It doesn’t take long to fall in love with Camille Claudel, and watching Gael Le Cornec’s impassioned and fiercely intelligent portrayal of the oft-forgotten sculptor, it’s no surprise to learn that she numbered Auguste Rodin and Claude Debussy amongst her ill-fated entanglements. A woman greatly wronged but never destroyed, she was relegated by critics and historians from Rodin’s inspiration and a genius in her own right to mere model and assistant. The action of this one-woman show moves fluidly and poignantly between the studio where Claudel obsessively perfects her work to the asylum where her last decades were wasted in exile and obscurity.
The one-woman show serves as the perfect form for Claudel’s life because Camille is, above all, profoundly and devastatingly alone. Le Cornec has a remarkable talent for holding the eye of invisible figures and her tireless commitment brings them into existence for us too. This parade of generally foolish men – her helpless brother, Paul, the passionate but ultimately neglectful Rodin, an infuriatingly patronising government minister – come and go with the very freedom she lacks. A consummate and mesmerising performer, Le Cornec ricochets from manic joy to desolation with fascinating subtlety and ease.
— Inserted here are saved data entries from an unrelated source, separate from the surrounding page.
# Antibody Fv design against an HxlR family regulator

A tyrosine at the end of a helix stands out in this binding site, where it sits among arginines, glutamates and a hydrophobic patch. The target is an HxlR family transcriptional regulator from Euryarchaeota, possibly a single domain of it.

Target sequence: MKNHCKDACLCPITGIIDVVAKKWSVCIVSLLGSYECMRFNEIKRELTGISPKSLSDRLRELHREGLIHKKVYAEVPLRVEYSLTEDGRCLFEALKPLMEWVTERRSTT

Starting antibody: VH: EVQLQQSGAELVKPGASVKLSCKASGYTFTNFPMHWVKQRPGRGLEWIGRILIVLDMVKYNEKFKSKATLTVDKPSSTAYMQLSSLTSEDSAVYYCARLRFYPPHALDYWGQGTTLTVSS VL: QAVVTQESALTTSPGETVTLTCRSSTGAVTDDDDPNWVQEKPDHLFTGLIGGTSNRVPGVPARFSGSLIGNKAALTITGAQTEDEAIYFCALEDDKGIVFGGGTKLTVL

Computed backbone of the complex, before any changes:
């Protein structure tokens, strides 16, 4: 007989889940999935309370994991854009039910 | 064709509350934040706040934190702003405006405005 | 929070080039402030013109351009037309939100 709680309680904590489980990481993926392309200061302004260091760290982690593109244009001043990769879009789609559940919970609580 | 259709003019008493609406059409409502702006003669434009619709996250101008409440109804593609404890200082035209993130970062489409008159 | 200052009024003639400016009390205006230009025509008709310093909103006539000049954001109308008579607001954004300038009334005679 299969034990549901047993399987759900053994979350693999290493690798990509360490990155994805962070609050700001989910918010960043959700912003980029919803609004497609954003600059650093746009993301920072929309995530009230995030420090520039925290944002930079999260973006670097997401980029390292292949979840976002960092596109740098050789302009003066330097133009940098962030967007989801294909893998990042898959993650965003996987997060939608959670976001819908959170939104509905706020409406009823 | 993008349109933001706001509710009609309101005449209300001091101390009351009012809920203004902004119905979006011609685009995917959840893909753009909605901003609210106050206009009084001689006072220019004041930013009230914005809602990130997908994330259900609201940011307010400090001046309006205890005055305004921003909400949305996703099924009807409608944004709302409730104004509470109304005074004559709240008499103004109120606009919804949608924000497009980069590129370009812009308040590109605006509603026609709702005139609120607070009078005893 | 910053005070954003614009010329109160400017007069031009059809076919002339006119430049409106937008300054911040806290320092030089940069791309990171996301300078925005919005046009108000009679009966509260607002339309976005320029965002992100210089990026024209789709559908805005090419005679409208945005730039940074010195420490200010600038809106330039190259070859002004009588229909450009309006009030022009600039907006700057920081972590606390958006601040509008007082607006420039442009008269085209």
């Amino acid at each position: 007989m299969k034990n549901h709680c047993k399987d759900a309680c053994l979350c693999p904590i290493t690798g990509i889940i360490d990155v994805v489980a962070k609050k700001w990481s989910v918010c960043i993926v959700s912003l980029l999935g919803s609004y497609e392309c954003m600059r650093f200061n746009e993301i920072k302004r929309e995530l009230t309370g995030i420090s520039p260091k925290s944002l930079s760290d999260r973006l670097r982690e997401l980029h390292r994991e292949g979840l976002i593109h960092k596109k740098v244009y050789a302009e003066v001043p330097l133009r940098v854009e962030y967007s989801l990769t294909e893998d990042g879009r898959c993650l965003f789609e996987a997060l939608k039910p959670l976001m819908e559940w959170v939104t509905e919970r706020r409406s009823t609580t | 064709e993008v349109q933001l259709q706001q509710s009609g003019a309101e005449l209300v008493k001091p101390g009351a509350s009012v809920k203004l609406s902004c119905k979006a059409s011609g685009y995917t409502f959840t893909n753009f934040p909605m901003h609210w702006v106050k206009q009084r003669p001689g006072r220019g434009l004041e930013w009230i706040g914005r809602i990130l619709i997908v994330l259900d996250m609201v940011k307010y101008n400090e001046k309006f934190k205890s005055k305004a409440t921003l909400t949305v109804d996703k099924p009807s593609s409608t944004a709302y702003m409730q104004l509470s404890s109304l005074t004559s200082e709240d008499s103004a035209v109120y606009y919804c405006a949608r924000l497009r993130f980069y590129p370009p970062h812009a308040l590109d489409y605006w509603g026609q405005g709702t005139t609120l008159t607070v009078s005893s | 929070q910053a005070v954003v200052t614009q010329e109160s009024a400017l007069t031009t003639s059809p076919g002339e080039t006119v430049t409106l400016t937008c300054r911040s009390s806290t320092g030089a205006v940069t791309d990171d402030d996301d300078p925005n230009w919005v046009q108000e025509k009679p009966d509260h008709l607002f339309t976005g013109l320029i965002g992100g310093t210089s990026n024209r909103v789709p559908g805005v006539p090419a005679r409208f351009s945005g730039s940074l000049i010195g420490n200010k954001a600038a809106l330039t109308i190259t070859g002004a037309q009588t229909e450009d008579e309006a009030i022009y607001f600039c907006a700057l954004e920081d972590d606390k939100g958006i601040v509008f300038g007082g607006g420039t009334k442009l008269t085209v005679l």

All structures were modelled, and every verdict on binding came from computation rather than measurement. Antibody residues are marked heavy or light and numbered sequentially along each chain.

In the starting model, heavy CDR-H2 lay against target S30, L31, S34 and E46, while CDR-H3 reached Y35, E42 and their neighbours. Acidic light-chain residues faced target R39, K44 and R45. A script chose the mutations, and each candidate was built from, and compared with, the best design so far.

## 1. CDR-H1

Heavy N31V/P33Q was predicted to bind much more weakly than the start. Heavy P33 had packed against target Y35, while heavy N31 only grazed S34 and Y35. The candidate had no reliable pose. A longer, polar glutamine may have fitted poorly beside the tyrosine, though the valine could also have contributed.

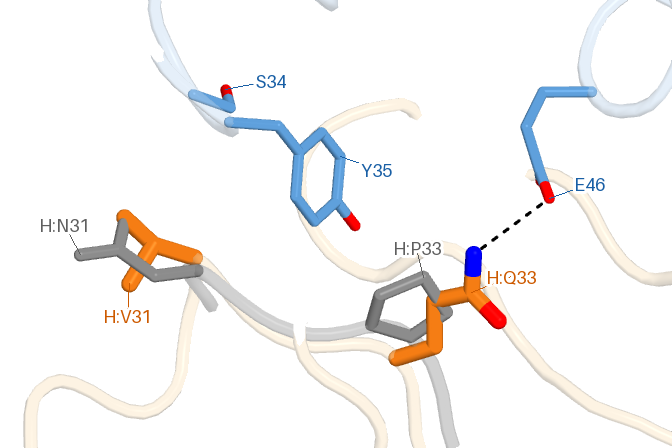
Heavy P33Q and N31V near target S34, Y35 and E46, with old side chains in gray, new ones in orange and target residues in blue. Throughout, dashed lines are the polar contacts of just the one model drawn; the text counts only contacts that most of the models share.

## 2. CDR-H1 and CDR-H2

As the audience, we are her confidantes and conspirators; she invites us to drink, to sing, to understand – the lyrical linguistic mixture of French and English, (romanticism and cynicism, perhaps) is charming and evocative rather than alienating. “If you don’t know the words,” she cajoles, “just la-la-la-la!” and we all do. A cross between an adored child we wish to please and a temptress we can’t predict, there is something dangerous about Claudel – her fervency and her vision, the very refusal to contain herself that eventually brings about her condemnation. The black leather boots and red underwear are a striking reminder of her definitive sensuality, for the most part concealed beneath the layered white dress that whirls and flutters as she tears around the space with an energy that is both graceful and feral. “I don’t bite!” she claims, but we can’t be sure. Claudel may be tender, but she is not weak – a point proved by the fact of her self-administered abortion that is retold with discomforting clinical coldness, “right hand, left hand, right hand” – much like sculpture, but an act of destruction rather than creation.
Yet Cornec does not allow the traumas of Claudel’s life – events that we might assume demand only bitterness and rage – to cloud her talent. The imprisoned Claudel, bright-eyed and feverish, frantically describes her ideas for new sculptures by flattening and bunching the material of her skirt, forming tiny figures and forms out of the white landscape in a beautiful but haunting image of a woman disregarded by the world she so desperately deserves to be recognised by.
The play does conclude with some misleading wishful thinking as Le Cornec re-writes the terrifyingly sad ending of Claudel’s life into the hope of a fantasised escape. The truth is far more harrowing, for, despite appeals from the press, public and even her own doctor demanding her release, Claudel died after thirty years of confinement and was buried in an unmarked communal grave. It is fortunate then, that Camille Claudel stands as a worthy and towering memorial to her life and work, one that I hope receives the attention and admiration it so deserves.
**** – 4/5 stars
Camille Claudel played at Pleasance Courtyard until 27 August as part of the Edinburgh Festival.